The OIG's April 2018 Work Plan update added six new items to its active list of scheduled audits, inspections, and evaluations. The OIG indicates its intention to review beneficiary access to drugs under Part D, as well as CMS's implementation efforts to improve its monitoring, tracking, and collecting of overpayment recoveries. Building on Work Plan audits from several years ago, the OIG will review the flow and utilization of federal matching funds for Medicaid nursing home supplemental payments and related intergovernmental transfers. In addition, the OIG proposes to audit both the Head Start Program and the Refugee Resettlement Program and, based on congressional request, to review HHS email policies. The updates are summarized below and listed in the accompanying table.
The OIG Office of Evaluations and Inspections (OEI) will conduct its annual review of Medicare Part D plan formularies to ensure these plans include the drugs most commonly used by dual eligible beneficiaries. This will be the eighth such annual report produced since its mandate by the Affordable Care Act. Past reports have consistently indicated a high rate of inclusion by plans of the top drugs most commonly used. Last year's report also found that the percentage of drugs to which plan formularies applied utilization management tools (i.e., prior authorization, quantity limit, step therapy) remained the same year over year at an average of 28 percent.

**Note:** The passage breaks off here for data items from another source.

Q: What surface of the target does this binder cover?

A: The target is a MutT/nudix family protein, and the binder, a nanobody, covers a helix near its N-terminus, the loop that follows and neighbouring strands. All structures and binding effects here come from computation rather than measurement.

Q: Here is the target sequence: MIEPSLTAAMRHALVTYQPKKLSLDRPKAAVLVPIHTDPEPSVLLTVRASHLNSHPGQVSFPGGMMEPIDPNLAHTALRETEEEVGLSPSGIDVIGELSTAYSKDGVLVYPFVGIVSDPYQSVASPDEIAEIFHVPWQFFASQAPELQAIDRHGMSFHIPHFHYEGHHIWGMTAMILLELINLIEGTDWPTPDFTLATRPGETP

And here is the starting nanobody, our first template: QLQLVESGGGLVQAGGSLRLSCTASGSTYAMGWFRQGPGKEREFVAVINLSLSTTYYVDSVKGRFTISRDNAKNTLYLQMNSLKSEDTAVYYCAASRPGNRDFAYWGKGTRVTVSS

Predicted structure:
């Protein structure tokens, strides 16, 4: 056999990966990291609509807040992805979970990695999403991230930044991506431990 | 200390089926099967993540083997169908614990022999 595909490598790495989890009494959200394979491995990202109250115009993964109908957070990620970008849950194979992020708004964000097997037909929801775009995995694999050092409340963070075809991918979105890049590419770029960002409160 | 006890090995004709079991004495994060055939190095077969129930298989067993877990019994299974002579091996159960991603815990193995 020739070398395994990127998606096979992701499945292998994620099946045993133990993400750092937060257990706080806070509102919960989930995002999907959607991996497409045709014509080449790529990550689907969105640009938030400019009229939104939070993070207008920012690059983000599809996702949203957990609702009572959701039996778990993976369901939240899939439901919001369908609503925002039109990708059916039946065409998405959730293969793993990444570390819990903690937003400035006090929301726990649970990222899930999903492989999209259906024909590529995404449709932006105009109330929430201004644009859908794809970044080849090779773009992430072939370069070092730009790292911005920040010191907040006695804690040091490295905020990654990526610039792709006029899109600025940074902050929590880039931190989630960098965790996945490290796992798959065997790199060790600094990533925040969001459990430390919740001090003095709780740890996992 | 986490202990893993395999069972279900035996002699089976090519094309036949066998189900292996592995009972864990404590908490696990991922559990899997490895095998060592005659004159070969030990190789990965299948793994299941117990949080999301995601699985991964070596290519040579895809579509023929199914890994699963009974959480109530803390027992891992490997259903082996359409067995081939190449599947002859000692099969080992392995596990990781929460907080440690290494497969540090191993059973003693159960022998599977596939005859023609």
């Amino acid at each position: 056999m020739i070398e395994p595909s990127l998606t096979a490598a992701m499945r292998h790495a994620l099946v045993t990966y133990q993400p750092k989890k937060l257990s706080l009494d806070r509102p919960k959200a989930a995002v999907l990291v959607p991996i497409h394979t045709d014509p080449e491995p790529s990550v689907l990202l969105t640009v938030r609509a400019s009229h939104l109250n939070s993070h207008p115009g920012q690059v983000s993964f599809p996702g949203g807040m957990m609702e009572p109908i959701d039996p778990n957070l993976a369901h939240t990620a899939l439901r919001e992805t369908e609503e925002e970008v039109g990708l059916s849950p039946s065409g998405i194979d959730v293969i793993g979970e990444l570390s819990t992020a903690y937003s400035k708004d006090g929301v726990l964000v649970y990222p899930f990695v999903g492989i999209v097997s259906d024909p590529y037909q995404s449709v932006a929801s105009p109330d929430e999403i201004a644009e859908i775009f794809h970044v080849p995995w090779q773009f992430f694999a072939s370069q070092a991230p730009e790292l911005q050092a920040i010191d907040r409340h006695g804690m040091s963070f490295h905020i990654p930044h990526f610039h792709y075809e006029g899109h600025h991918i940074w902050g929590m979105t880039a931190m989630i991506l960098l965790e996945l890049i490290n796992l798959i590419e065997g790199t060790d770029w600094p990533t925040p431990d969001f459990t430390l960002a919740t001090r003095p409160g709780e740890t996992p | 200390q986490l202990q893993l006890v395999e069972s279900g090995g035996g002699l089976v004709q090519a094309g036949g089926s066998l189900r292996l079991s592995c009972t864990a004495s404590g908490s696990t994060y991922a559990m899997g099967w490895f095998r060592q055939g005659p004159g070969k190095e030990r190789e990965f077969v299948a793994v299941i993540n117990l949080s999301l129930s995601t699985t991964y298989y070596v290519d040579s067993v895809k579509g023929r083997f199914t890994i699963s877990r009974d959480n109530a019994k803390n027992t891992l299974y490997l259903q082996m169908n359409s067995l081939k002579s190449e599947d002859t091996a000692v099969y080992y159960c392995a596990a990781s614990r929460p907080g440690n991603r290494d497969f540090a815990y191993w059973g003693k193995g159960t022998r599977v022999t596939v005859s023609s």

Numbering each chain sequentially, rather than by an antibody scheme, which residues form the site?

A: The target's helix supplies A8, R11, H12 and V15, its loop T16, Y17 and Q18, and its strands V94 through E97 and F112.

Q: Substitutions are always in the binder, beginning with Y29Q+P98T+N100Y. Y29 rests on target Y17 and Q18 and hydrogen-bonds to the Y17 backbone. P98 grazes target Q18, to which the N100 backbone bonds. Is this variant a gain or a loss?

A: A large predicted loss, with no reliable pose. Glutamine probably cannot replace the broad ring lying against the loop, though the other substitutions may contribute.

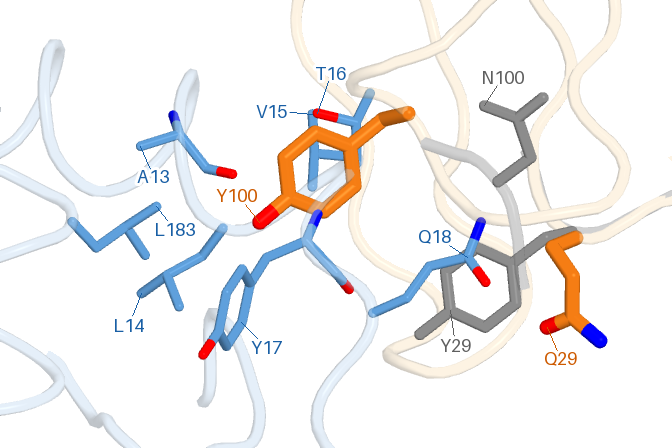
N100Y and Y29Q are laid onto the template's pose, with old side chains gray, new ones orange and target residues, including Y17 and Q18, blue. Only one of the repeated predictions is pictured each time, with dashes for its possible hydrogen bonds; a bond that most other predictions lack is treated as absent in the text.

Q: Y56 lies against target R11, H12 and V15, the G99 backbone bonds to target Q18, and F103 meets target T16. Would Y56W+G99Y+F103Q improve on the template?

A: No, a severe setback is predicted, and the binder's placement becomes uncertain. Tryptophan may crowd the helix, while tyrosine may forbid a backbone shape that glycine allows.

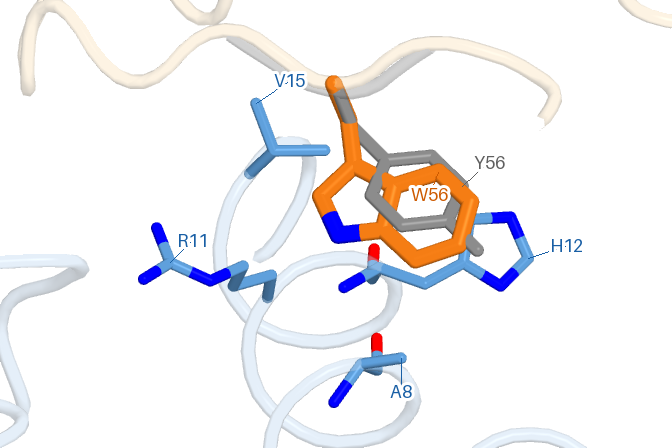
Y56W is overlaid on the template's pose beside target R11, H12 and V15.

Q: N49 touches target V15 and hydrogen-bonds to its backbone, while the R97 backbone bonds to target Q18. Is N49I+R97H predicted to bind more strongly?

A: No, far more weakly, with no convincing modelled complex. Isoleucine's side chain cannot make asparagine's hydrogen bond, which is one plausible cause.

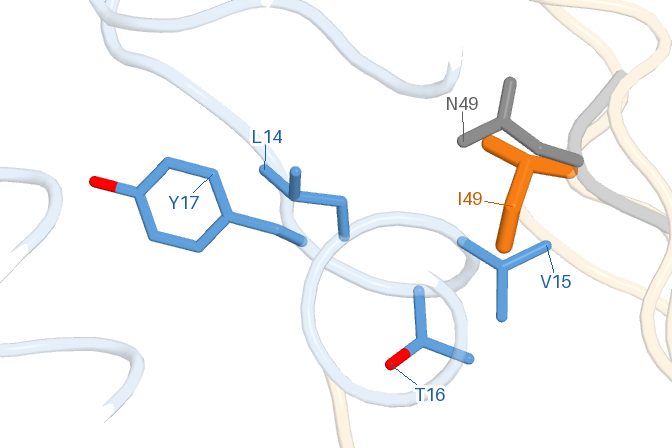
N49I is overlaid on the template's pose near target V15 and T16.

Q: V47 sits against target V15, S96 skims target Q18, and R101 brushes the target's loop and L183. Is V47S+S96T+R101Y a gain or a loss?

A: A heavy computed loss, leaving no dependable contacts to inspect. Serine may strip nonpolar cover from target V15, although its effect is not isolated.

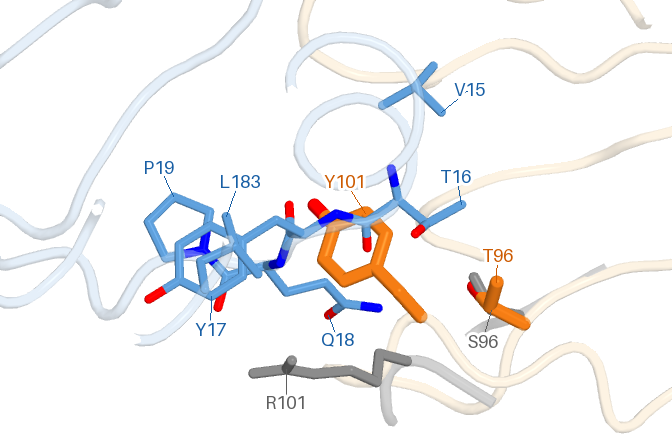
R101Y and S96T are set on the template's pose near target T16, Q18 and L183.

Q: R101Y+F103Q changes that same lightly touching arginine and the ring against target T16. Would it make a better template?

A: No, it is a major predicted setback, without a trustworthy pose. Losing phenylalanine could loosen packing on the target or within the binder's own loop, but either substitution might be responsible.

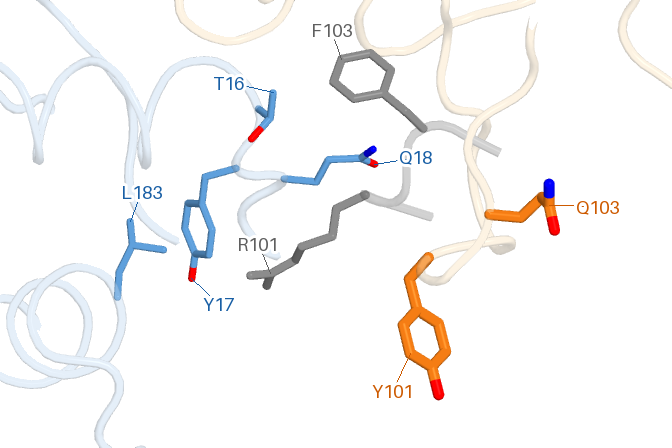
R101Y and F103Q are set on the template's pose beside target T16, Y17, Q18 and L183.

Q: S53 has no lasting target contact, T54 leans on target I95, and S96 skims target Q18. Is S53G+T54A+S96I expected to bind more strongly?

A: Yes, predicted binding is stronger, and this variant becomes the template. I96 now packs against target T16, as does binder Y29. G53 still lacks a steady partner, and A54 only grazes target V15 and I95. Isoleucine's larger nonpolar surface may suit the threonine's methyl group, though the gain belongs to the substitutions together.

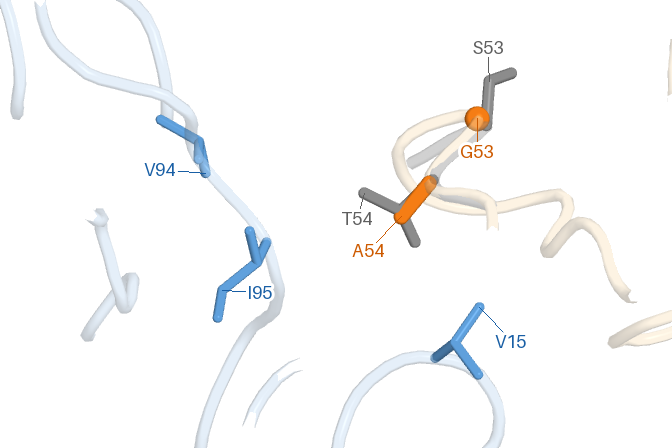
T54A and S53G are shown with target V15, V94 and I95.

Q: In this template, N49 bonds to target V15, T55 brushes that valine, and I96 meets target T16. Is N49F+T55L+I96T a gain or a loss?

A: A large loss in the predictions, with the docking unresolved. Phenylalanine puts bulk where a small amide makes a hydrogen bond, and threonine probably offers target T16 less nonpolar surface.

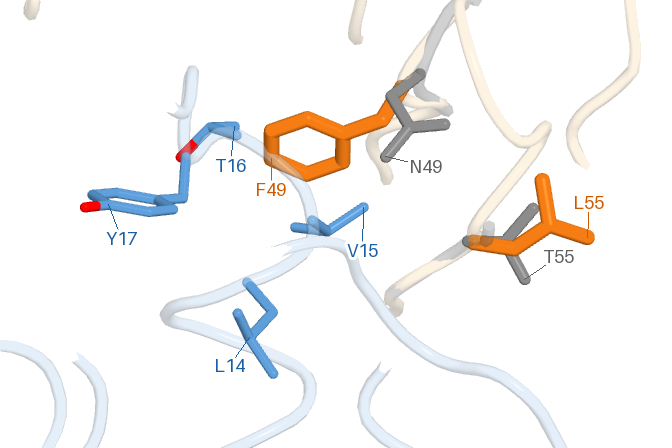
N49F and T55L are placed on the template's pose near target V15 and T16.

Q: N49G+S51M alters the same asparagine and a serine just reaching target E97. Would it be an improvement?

When the OIG identifies overpayments in its audit reports, it is up to CMS to actually collect those overpayments. The OIG identified concerns with CMS's efforts to collect these overpayments in a 2012 report entitled "Obstacles to Collection of Millions in Medicare Overpayments." (A-04-10-03059) The Office of Audit Services (OAS) will examine CMS's overpayment collection efforts in relation to OIG audit reports issued from October 1, 2014 to December 31, 2016. The OIG's audit reports during that time period recommended the recovery of $648 million in overpayments. CMS agreed to collect approximately $566 million of the overpayments identified by OIG. The OIG now plans to assess how successful CMS has been in collecting those overpayments. The OIG also intends to evaluate the extent to which CMS has implemented the process changes recommended by the OIG in its 2012 audit report.

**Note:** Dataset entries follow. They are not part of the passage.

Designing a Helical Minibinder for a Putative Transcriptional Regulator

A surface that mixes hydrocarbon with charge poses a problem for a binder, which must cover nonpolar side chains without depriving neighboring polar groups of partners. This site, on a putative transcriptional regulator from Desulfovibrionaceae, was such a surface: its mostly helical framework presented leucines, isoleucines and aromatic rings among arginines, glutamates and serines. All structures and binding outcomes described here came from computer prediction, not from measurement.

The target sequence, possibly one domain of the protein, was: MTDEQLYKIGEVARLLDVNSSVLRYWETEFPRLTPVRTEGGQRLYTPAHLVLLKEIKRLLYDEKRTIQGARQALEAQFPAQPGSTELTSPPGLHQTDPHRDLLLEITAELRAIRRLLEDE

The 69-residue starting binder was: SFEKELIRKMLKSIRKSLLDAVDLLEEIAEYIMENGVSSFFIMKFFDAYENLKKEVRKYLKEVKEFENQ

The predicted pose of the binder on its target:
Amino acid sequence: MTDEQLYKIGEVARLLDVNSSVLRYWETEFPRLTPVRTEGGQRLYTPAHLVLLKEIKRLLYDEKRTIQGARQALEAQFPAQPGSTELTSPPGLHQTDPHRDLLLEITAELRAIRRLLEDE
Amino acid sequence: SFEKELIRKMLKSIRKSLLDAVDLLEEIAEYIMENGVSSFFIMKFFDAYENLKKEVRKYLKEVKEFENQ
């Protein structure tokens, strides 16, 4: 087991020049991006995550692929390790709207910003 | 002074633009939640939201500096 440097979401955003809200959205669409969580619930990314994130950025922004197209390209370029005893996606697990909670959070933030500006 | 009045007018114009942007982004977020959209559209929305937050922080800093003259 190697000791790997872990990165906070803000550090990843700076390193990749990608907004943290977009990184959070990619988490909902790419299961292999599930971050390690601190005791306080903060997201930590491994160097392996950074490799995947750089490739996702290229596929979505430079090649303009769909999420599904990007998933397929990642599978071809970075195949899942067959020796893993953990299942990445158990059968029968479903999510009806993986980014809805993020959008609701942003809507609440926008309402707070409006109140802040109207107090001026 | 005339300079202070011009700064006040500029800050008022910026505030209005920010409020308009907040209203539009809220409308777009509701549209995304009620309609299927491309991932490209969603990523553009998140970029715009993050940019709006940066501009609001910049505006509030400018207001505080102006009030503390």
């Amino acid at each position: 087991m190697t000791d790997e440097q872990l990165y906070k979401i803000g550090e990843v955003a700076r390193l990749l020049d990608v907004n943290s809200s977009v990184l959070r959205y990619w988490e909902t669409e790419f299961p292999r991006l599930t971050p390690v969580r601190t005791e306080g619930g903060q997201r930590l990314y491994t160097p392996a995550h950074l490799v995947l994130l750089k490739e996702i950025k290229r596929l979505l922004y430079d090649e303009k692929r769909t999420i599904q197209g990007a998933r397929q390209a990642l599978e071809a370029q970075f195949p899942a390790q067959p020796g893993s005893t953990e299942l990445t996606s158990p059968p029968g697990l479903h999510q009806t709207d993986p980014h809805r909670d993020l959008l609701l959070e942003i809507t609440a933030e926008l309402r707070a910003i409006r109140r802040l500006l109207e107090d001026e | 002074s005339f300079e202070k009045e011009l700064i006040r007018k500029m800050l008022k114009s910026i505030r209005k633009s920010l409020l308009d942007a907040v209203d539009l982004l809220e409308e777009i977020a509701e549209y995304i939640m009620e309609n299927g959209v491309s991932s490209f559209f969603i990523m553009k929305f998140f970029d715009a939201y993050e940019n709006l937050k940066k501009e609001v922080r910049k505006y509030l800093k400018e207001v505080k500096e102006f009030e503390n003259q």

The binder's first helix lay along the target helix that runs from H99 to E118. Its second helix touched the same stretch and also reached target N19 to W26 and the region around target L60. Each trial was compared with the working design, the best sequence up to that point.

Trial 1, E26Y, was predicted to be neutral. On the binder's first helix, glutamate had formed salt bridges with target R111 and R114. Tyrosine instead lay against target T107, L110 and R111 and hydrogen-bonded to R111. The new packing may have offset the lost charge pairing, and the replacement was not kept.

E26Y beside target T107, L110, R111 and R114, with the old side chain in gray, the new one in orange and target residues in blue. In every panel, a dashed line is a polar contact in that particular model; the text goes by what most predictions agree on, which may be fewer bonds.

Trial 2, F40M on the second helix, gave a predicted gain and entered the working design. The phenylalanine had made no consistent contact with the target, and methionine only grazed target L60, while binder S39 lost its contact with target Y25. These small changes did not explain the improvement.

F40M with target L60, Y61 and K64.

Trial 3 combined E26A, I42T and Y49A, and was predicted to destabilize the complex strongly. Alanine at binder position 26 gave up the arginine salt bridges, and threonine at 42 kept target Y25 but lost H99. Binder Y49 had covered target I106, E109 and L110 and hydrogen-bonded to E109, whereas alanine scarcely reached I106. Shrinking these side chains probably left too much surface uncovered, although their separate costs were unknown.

With respect to Medicaid supplemental payments to nursing homes, the OAS will revisit an issue the OIG has examined before: intergovernmental fund transfers between state and local governments. Such mechanisms form much of the basis for matching federal payments that permit certain states to pay nursing homes the difference between Medicare and Medicaid rates for services provided to Medicaid residents. In the past, the OIG found some state and local governments used matching federal funds in contravention of their shared cost responsibility, with minimal additional payments going to the nursing homes or no additional services provided to their residents. (See OIG Report A-10-00-00011 and A-05-00-00056.) The OIG will examine the flow and utilization of funds in this program. Providers may be interested in how the findings (expected next year) may impact the supplemental payment program in terms of recent state efforts to move to managed care and other value-based Medicaid payment systems.

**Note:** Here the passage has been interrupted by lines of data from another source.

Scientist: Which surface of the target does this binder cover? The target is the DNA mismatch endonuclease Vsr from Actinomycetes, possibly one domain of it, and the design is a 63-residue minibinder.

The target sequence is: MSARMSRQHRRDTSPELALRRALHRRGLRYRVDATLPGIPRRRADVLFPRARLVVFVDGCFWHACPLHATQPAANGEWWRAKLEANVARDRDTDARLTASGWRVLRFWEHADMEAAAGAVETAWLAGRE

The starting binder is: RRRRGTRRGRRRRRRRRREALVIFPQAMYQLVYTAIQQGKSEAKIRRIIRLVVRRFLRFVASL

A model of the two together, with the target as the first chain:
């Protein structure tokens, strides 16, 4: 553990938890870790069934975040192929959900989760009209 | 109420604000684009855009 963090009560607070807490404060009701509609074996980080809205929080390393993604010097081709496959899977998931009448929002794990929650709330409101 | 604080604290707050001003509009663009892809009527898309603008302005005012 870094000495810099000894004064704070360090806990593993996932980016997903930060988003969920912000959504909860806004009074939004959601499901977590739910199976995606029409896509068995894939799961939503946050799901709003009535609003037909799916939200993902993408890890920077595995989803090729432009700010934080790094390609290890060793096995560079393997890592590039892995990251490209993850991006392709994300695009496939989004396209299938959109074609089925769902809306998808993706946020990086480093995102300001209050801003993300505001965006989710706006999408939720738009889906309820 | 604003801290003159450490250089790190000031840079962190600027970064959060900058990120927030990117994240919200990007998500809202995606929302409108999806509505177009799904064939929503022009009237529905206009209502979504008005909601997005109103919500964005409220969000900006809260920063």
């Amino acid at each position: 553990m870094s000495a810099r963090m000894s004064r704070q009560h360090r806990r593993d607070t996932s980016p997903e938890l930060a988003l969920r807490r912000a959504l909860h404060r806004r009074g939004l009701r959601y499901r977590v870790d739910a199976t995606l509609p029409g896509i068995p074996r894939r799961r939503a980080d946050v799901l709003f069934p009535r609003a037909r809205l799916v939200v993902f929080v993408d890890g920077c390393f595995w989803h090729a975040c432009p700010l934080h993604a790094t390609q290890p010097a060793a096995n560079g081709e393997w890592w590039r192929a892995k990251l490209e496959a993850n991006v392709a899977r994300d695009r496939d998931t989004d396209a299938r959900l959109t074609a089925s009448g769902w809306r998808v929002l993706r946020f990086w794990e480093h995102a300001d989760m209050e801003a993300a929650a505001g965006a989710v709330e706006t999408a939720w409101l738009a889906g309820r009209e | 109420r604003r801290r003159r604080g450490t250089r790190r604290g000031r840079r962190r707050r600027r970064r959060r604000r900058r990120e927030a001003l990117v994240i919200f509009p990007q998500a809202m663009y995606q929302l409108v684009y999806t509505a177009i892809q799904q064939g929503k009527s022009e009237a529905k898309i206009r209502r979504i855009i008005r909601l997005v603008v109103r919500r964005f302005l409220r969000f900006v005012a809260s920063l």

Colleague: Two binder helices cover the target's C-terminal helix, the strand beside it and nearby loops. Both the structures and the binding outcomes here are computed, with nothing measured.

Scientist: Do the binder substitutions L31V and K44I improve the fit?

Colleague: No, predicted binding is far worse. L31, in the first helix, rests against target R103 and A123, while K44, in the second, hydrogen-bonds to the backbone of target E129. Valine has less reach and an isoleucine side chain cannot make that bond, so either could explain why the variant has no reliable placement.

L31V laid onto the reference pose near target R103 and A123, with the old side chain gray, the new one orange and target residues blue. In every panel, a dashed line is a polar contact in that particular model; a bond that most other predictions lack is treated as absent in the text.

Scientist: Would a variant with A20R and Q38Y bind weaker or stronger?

The OAS also plans to review select grantees of Head Start program grant funds. Grantees are assessed by the Administration for Children and Families (ACF) and must "recompete" for funding renewal if the ACF has determined their program services do not meet certain quality standards designed to promote school readiness in children from low-income families. Because prior OIG reviews found the ACF reselected many of these grantees when they faced no other applicants in the recompetition process, the OAS will review a select number of these sole applicant grantees to determine their compliance with grant program requirements for health, safety, and financial management.
The OIG is also reviewing the sufficiency of systematic controls within HHS and all its divisions for restrictions on the use of personal email accounts to conduct official government business and to ensure appropriate email preservation in accordance with federal laws and regulations. This review was prompted by a congressional request to HHS regarding personal email usage.
Finally, the OAS will review whether assistance payments to refugees made pursuant to federal refugee cash and medical assistance grants to states were appropriately made in accordance with federal guidelines. In 2015, the HHS Office of Refugee Resettlement issued $286 million in grants to states for the Refugee Resettlement Program (RRP). The RRP reimburses states for costs incurred when aiding refugees for a limited number of months and only after refugees have failed to qualify for benefits under other existing state and federal assistance programs. The OIG's review will determine if states followed eligibility requirements for resettlement and economic assistance.